*** Listed records Section Begins ***

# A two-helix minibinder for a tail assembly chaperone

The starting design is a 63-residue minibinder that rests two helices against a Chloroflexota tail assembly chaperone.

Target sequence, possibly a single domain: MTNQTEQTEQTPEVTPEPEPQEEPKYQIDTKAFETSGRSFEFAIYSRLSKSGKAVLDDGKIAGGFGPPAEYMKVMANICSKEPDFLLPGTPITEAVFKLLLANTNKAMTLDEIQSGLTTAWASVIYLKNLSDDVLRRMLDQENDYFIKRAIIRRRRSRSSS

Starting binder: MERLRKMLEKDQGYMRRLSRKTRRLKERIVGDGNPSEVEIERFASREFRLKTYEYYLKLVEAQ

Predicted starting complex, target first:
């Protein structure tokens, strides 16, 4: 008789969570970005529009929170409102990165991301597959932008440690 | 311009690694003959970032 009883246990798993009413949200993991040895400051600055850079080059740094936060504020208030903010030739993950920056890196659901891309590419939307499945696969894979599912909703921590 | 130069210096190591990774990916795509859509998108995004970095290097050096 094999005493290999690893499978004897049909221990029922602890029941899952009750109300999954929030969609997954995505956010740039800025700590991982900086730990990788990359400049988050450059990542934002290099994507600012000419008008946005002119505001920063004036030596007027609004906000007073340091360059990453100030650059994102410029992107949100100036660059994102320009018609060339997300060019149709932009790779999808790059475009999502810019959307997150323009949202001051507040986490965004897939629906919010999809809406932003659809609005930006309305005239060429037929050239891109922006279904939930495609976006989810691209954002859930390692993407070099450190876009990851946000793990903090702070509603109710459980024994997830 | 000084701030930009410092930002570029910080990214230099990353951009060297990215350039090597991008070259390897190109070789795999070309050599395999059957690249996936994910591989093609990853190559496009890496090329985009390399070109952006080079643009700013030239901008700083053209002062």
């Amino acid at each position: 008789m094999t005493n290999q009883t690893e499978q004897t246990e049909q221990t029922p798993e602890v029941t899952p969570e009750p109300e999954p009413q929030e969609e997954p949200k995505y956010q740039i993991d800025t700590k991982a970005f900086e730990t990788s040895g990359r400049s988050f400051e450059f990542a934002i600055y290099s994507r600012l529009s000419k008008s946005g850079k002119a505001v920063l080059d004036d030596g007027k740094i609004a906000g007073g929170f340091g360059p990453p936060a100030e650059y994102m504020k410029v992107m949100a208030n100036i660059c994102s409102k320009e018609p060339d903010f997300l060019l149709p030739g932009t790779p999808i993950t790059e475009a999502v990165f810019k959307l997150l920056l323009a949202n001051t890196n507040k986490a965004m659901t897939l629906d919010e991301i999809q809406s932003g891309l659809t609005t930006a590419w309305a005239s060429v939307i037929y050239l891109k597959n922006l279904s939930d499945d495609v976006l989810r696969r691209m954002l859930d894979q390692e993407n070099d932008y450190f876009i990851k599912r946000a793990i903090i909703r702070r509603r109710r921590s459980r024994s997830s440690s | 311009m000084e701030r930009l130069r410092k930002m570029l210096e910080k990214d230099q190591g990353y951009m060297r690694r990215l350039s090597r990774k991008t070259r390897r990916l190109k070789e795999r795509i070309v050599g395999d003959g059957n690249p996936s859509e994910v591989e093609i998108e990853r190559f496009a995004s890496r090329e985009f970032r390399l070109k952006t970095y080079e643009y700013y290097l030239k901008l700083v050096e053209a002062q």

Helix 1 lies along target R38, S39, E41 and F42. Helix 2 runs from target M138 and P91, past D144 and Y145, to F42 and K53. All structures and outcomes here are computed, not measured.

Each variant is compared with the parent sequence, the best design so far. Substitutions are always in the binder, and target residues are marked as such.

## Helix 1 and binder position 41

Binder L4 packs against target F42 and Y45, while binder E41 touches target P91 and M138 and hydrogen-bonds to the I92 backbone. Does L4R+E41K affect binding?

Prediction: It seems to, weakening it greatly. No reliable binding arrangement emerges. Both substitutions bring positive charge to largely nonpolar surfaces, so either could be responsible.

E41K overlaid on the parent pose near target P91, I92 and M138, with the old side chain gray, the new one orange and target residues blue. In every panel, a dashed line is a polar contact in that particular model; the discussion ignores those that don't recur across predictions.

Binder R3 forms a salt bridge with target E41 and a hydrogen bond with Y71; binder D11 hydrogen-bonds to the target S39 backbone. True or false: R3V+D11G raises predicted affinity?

*** Listed records Section Ends ***

### Task goal
Look over the data above and show each line that contains "against".

### Exercise response
The starting design is a 63-residue minibinder that rests two helices against a Chloroflexota tail assembly chaperone.
Binder L4 packs against target F42 and Y45, while binder E41 touches target P91 and M138 and hydrogen-bonds to the I92 backbone. Does L4R+E41K affect binding?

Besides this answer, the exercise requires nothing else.